> _Problem to work on_:
For this exercise, return all the data word for word, with images left out.

> _Study material_:
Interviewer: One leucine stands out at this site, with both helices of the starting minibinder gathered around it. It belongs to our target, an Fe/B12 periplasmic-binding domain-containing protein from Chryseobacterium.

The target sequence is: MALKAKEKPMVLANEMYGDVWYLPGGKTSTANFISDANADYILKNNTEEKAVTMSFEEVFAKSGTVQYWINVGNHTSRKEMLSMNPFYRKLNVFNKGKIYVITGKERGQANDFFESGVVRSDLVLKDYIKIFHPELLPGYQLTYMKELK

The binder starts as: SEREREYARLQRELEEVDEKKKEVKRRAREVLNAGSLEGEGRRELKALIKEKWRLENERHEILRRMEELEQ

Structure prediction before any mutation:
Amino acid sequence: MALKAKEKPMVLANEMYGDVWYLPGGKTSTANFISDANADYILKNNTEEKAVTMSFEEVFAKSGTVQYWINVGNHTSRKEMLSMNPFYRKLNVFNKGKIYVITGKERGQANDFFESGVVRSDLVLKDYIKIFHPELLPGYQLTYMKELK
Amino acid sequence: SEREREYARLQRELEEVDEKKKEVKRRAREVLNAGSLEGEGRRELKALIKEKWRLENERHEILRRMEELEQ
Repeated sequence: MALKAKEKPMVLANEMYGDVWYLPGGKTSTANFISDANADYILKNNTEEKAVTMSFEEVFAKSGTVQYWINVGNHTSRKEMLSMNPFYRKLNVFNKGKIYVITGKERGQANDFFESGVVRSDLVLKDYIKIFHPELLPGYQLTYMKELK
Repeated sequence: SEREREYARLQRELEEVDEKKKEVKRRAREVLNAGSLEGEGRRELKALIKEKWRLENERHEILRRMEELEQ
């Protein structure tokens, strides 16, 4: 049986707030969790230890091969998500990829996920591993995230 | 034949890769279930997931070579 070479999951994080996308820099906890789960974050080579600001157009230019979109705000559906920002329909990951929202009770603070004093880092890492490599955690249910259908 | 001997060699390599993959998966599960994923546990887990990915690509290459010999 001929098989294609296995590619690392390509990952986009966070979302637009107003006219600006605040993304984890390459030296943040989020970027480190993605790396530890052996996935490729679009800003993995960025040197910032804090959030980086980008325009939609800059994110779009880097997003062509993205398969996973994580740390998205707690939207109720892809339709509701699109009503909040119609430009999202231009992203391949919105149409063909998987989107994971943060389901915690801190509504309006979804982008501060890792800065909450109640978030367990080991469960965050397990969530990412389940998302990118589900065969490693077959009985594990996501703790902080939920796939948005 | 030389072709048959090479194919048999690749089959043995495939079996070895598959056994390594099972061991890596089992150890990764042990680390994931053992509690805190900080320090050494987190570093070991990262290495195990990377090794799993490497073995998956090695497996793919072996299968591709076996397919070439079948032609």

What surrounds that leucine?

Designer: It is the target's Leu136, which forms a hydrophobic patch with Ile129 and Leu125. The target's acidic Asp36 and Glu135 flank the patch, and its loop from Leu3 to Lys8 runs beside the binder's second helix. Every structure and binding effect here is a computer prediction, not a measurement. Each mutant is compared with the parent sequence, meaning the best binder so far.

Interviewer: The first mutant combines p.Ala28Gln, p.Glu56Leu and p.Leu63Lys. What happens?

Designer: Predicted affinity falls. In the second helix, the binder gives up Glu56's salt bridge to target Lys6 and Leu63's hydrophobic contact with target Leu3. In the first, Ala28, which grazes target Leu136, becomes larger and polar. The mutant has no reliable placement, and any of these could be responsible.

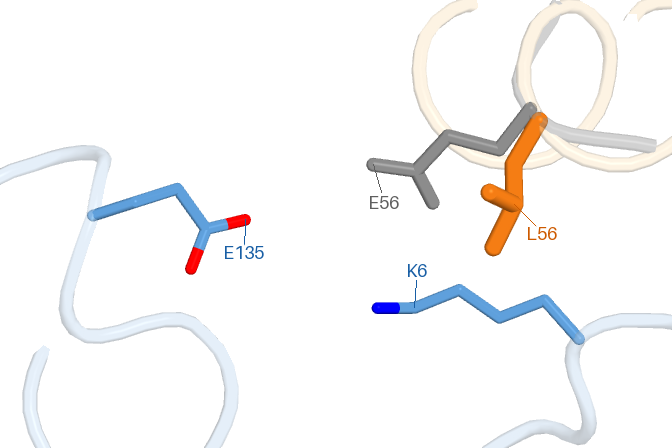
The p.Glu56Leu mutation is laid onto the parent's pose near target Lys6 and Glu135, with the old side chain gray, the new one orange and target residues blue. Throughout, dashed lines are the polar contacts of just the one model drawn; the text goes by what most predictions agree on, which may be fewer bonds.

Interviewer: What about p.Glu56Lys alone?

> _Your solution_:
Interviewer: One leucine stands out at this site, with both helices of the starting minibinder gathered around it. It belongs to our target, an Fe/B12 periplasmic-binding domain-containing protein from Chryseobacterium.

The target sequence is: MALKAKEKPMVLANEMYGDVWYLPGGKTSTANFISDANADYILKNNTEEKAVTMSFEEVFAKSGTVQYWINVGNHTSRKEMLSMNPFYRKLNVFNKGKIYVITGKERGQANDFFESGVVRSDLVLKDYIKIFHPELLPGYQLTYMKELK

The binder starts as: SEREREYARLQRELEEVDEKKKEVKRRAREVLNAGSLEGEGRRELKALIKEKWRLENERHEILRRMEELEQ

Structure prediction before any mutation:
Amino acid sequence: MALKAKEKPMVLANEMYGDVWYLPGGKTSTANFISDANADYILKNNTEEKAVTMSFEEVFAKSGTVQYWINVGNHTSRKEMLSMNPFYRKLNVFNKGKIYVITGKERGQANDFFESGVVRSDLVLKDYIKIFHPELLPGYQLTYMKELK
Amino acid sequence: SEREREYARLQRELEEVDEKKKEVKRRAREVLNAGSLEGEGRRELKALIKEKWRLENERHEILRRMEELEQ
Repeated sequence: MALKAKEKPMVLANEMYGDVWYLPGGKTSTANFISDANADYILKNNTEEKAVTMSFEEVFAKSGTVQYWINVGNHTSRKEMLSMNPFYRKLNVFNKGKIYVITGKERGQANDFFESGVVRSDLVLKDYIKIFHPELLPGYQLTYMKELK
Repeated sequence: SEREREYARLQRELEEVDEKKKEVKRRAREVLNAGSLEGEGRRELKALIKEKWRLENERHEILRRMEELEQ
């Protein structure tokens, strides 16, 4: 049986707030969790230890091969998500990829996920591993995230 | 034949890769279930997931070579 070479999951994080996308820099906890789960974050080579600001157009230019979109705000559906920002329909990951929202009770603070004093880092890492490599955690249910259908 | 001997060699390599993959998966599960994923546990887990990915690509290459010999 001929098989294609296995590619690392390509990952986009966070979302637009107003006219600006605040993304984890390459030296943040989020970027480190993605790396530890052996996935490729679009800003993995960025040197910032804090959030980086980008325009939609800059994110779009880097997003062509993205398969996973994580740390998205707690939207109720892809339709509701699109009503909040119609430009999202231009992203391949919105149409063909998987989107994971943060389901915690801190509504309006979804982008501060890792800065909450109640978030367990080991469960965050397990969530990412389940998302990118589900065969490693077959009985594990996501703790902080939920796939948005 | 030389072709048959090479194919048999690749089959043995495939079996070895598959056994390594099972061991890596089992150890990764042990680390994931053992509690805190900080320090050494987190570093070991990262290495195990990377090794799993490497073995998956090695497996793919072996299968591709076996397919070439079948032609």

What surrounds that leucine?

Designer: It is the target's Leu136, which forms a hydrophobic patch with Ile129 and Leu125. The target's acidic Asp36 and Glu135 flank the patch, and its loop from Leu3 to Lys8 runs beside the binder's second helix. Every structure and binding effect here is a computer prediction, not a measurement. Each mutant is compared with the parent sequence, meaning the best binder so far.

Interviewer: The first mutant combines p.Ala28Gln, p.Glu56Leu and p.Leu63Lys. What happens?

Designer: Predicted affinity falls. In the second helix, the binder gives up Glu56's salt bridge to target Lys6 and Leu63's hydrophobic contact with target Leu3. In the first, Ala28, which grazes target Leu136, becomes larger and polar. The mutant has no reliable placement, and any of these could be responsible.

The p.Glu56Leu mutation is laid onto the parent's pose near target Lys6 and Glu135, with the old side chain gray, the new one orange and target residues blue. Throughout, dashed lines are the polar contacts of just the one model drawn; the text goes by what most predictions agree on, which may be fewer bonds.

Interviewer: What about p.Glu56Lys alone?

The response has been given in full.